As a Scientologist, I couldn’t look at anything but Scientology teachings. Now, I read EVERYTHING. All the ideas, all the differing opinions. I want it all.
But I’m still a bit of a cult nerd—okay a TOTAL cult nerd. However, I listen to all types of podcasts. A few of my favorites are Scientology Fair Game Podcast (of course), A Little Bit Culty, IndoctriNation, Conspirituality, Sounds Like a Cult, We Can Do Hard Things, Unlocking Us, and Illumination Podcast.
So, with all this woo-ness, how can I be sure I’m not getting sucked into a cult again?
Here’s how I know I’m on the right track.
You may think, from reading this, that I’m headed down a woo-hole of no return.
But that’s not the case. I’m the best I’ve ever been.
Why? Because the more I study the ins and outs of indoctrination and coercive control, the freer I get. I have an automatic “cult filter” that I use when looking at any group, teacher, or mentor. And it serves me well.
Plus, the more I learn, the more I understand that the only one to look to for answers is ME.
I’ve had the answers all along.

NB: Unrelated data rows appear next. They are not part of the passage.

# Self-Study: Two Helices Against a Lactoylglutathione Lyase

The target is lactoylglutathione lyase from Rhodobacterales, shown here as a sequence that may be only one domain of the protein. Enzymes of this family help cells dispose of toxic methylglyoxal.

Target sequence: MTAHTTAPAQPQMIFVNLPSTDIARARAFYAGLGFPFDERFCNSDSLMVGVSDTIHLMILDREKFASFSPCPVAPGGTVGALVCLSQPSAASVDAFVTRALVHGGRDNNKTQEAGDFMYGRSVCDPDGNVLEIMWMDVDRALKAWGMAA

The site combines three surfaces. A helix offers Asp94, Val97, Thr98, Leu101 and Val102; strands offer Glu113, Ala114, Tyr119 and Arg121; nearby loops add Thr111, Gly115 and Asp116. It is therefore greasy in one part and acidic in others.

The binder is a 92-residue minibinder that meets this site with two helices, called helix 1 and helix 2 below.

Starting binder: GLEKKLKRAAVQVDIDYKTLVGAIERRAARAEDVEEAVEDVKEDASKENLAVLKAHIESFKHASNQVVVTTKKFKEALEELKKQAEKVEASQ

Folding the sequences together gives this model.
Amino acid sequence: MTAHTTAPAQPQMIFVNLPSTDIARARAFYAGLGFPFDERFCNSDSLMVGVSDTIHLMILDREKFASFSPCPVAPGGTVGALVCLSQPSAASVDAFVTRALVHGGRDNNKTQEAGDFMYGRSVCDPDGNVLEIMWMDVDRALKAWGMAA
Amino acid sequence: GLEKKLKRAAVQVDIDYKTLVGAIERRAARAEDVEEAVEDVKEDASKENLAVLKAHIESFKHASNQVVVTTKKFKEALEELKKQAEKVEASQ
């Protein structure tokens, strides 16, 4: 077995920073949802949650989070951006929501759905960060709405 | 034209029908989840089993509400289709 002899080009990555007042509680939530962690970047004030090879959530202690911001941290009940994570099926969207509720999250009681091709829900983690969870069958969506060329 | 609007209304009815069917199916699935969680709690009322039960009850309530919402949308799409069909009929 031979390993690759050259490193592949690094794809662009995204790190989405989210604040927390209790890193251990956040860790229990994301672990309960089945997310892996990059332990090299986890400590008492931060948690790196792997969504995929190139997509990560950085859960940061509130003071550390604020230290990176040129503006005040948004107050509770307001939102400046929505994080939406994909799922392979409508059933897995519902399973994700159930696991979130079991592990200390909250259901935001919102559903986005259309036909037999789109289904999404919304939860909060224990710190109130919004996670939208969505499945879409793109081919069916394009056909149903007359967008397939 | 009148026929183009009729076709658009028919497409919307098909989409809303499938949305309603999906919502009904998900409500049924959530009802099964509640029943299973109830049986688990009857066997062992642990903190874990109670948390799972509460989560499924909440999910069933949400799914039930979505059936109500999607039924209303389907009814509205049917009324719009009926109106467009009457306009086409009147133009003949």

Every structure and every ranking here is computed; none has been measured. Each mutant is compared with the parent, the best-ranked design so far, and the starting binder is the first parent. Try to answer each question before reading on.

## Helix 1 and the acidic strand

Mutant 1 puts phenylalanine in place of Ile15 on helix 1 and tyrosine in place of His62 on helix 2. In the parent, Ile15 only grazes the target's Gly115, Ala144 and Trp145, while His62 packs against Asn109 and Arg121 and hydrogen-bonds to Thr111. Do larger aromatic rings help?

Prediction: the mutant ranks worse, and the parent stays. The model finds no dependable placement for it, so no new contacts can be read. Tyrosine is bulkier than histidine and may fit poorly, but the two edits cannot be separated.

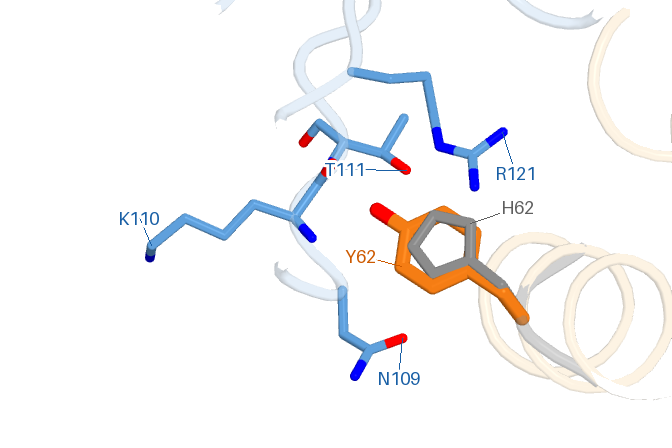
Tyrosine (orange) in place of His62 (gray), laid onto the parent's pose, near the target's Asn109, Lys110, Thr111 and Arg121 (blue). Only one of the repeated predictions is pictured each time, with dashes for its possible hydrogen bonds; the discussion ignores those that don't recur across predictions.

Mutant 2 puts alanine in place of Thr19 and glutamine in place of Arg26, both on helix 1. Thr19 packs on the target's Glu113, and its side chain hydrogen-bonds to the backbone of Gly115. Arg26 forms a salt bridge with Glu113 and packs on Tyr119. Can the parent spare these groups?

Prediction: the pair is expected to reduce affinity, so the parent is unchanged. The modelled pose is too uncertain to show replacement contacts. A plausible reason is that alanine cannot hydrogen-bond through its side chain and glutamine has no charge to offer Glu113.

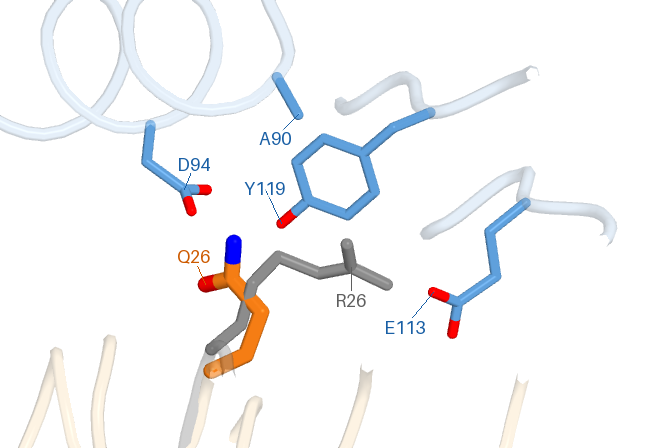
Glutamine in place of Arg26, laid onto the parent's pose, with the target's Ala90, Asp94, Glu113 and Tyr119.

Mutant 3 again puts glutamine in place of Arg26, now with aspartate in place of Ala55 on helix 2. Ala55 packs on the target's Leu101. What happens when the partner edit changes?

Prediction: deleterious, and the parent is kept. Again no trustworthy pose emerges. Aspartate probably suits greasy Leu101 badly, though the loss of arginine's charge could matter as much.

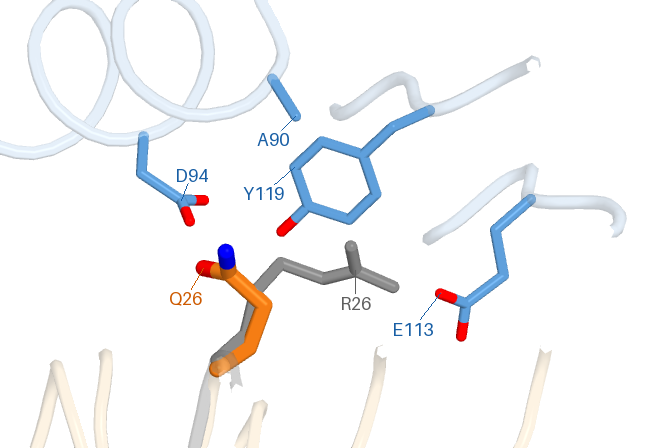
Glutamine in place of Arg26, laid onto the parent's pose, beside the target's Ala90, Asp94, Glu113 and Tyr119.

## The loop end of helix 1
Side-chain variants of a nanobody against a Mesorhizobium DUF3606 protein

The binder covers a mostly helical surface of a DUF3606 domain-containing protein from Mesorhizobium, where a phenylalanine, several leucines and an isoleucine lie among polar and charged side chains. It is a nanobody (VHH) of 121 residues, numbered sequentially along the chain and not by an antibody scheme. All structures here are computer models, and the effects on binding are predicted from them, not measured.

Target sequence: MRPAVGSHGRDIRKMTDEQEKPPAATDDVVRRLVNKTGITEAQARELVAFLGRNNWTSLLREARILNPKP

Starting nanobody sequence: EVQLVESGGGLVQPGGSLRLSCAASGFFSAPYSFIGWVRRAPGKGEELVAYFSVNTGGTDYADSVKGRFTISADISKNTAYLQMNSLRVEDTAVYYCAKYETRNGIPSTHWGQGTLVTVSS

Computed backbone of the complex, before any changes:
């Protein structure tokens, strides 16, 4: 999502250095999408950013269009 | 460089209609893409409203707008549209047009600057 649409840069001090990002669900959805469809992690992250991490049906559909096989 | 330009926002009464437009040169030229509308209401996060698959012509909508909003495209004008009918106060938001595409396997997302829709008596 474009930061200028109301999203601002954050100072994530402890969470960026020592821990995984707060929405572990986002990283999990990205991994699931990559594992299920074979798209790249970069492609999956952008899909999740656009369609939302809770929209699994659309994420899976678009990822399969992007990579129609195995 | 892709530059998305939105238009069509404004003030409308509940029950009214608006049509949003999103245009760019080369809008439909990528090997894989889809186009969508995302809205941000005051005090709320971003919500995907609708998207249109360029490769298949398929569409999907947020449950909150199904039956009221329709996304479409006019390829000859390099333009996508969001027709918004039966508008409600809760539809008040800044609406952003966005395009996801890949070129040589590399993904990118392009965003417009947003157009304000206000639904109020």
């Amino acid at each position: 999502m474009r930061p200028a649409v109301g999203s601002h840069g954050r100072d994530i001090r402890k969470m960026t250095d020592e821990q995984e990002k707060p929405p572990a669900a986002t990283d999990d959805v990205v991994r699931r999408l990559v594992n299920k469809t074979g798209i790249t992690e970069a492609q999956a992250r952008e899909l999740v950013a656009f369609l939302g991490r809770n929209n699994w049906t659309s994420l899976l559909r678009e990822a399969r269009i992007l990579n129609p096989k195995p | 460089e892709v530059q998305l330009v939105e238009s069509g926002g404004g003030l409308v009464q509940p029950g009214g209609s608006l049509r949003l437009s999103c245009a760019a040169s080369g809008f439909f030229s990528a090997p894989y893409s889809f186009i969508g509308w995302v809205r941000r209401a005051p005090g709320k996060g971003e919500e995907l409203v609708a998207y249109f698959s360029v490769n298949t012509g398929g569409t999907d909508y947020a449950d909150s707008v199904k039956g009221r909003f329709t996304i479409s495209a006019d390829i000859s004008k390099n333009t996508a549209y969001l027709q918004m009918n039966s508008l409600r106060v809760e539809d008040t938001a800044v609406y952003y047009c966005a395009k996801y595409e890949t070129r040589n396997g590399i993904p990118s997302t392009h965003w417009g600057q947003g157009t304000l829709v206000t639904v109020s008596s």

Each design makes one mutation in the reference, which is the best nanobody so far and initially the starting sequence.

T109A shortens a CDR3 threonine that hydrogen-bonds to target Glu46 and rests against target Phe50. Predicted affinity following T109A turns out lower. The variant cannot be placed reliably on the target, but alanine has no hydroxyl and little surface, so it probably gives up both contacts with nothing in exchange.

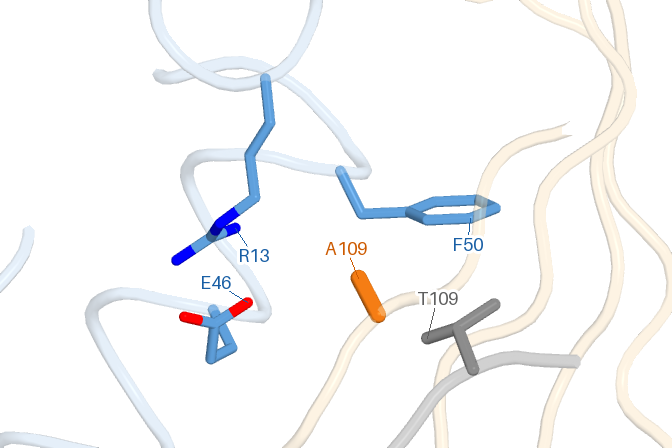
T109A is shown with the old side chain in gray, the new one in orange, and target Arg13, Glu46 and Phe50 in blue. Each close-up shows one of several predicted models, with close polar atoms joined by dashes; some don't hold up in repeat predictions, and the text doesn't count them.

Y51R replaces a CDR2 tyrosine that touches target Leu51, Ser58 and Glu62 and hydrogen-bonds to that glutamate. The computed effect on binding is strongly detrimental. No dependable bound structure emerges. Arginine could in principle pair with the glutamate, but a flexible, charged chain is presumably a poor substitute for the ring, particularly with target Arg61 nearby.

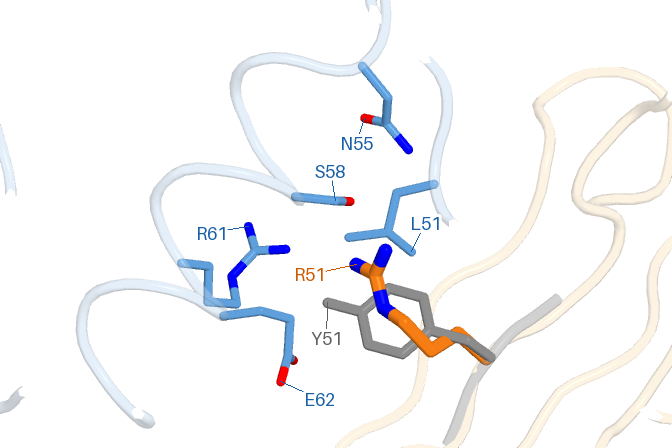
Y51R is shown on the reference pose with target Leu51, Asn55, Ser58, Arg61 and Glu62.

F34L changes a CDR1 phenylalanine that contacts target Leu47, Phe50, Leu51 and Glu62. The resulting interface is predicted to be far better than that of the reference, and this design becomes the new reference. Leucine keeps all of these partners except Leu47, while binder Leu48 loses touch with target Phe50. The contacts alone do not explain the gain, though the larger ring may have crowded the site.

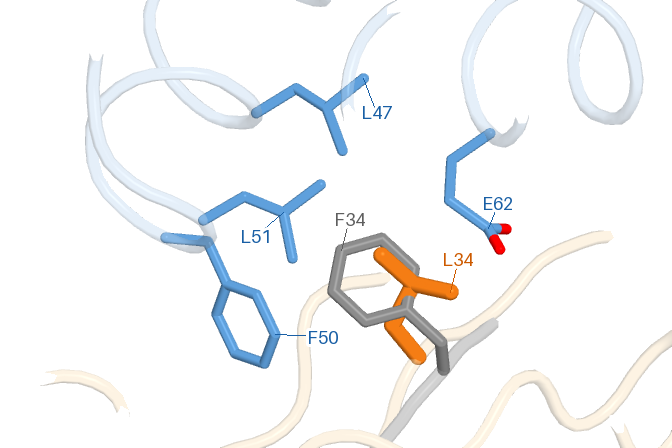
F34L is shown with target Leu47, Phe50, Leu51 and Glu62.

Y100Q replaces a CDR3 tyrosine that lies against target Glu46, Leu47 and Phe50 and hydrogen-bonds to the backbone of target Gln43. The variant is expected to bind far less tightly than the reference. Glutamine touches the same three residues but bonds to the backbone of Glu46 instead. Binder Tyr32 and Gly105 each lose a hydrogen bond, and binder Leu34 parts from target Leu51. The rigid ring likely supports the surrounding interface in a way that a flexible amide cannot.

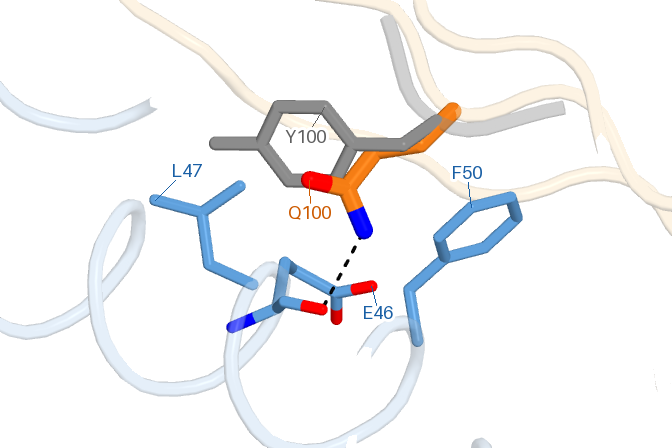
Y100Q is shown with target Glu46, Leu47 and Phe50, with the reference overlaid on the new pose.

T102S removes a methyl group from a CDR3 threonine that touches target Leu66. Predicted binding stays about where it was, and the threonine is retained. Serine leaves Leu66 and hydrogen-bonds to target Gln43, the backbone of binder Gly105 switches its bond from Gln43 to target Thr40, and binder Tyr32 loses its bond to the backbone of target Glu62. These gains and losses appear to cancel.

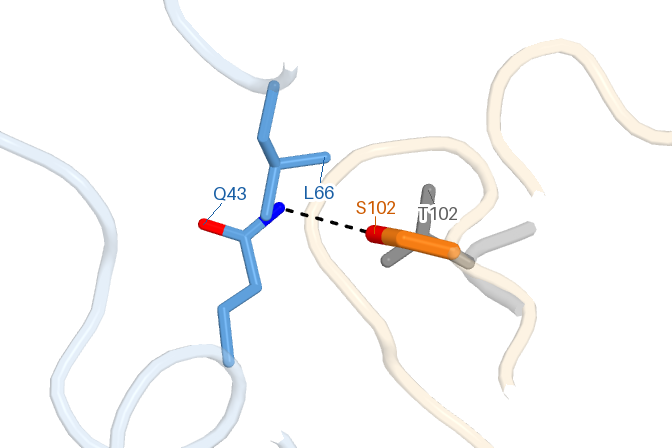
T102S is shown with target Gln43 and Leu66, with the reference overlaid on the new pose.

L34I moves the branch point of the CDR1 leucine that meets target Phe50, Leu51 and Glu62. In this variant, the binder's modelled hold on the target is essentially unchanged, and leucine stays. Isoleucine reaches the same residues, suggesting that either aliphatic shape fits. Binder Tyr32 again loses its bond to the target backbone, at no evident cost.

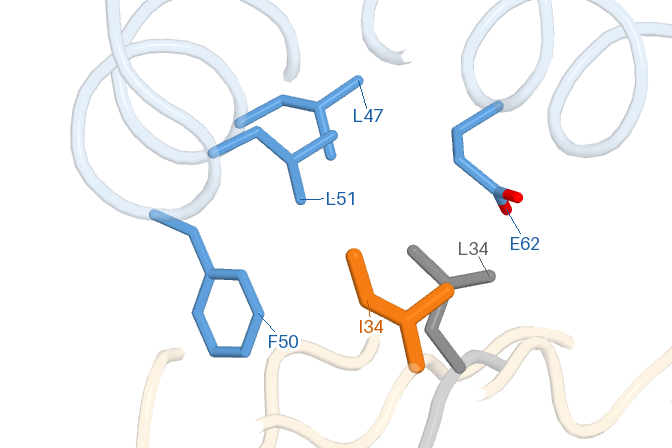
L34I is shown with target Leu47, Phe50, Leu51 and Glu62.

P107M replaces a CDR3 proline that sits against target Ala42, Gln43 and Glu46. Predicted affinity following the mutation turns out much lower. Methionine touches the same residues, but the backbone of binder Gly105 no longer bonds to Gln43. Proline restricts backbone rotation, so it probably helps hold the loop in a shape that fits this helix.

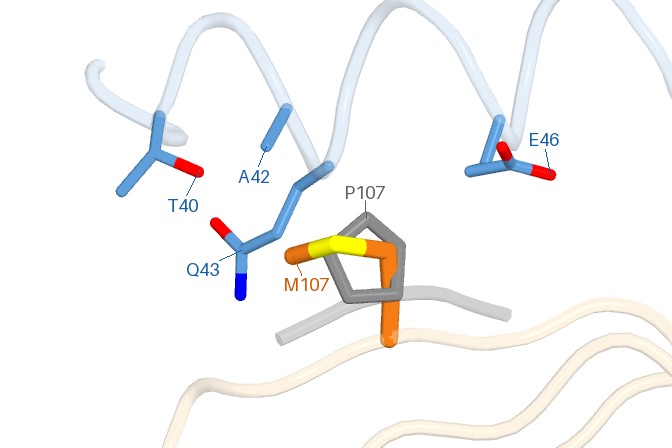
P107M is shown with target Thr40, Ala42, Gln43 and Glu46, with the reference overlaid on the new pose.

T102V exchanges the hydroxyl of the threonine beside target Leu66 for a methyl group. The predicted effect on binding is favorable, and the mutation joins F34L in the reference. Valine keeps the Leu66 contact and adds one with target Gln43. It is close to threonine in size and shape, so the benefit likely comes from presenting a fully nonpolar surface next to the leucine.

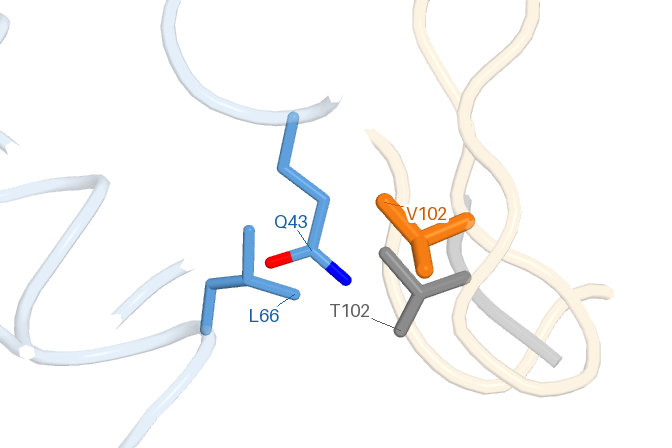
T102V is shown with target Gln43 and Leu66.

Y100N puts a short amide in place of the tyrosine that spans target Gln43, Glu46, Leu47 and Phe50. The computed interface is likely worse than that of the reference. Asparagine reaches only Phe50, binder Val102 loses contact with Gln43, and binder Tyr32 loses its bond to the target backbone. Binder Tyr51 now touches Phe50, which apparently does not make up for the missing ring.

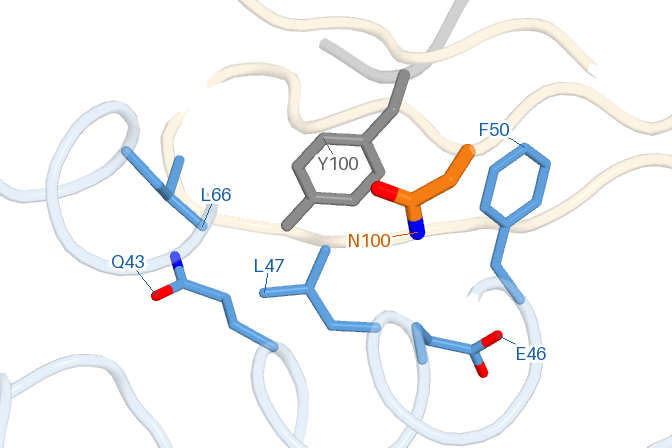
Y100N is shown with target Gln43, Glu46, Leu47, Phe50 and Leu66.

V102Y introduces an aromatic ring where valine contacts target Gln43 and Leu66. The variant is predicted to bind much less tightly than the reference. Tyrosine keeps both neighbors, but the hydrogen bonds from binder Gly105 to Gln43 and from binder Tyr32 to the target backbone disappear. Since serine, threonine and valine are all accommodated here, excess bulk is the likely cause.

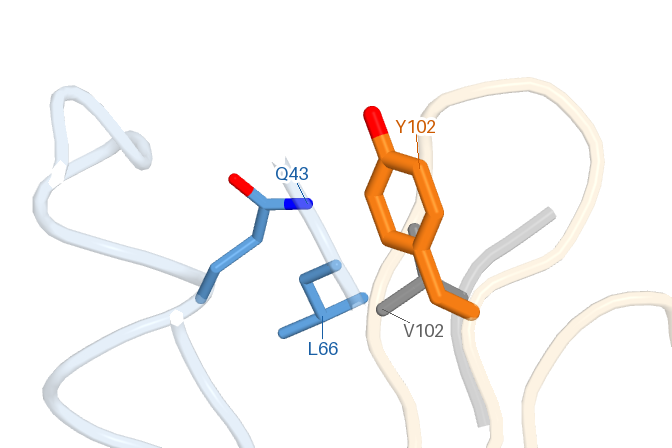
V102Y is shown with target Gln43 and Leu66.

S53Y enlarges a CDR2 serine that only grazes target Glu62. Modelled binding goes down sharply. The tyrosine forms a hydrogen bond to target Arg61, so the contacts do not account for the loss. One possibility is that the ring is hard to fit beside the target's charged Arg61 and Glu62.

I just didn’t trust myself.
And by the way, YOU have the answers too. (I know, I’m woo-ing out again.)
Here’s how I know I’m on the right track: My business is growing consistently, and I have new successes every day. I have little to no stress in my life. My relationships just keep improving. Life is beautiful.
So yeah, I’ll keep going in this direction. I’ll keep reading, meditating, and studying everything under the sun, moon, and stars with an open mind.
I AM HERE FOR ALL OF IT. Well, I’m not so sure about the tarot cards and psychic readings, but that’s just me. I have a lot of friends who love that stuff, and I say more power to them.
However, there’s one caveat: Don’t invite me to your church any time soon. I fully support your choices… and I’m not about to step into any organized religion. Just my triggers talking here.
So yes, I’m open-minded, and so happy to be this way.
And THAT is freedom.
One thought on “Being open-minded isn’t a bad thing. Who knew?”
Great article Anne. So happy you are finding you and loving the journey!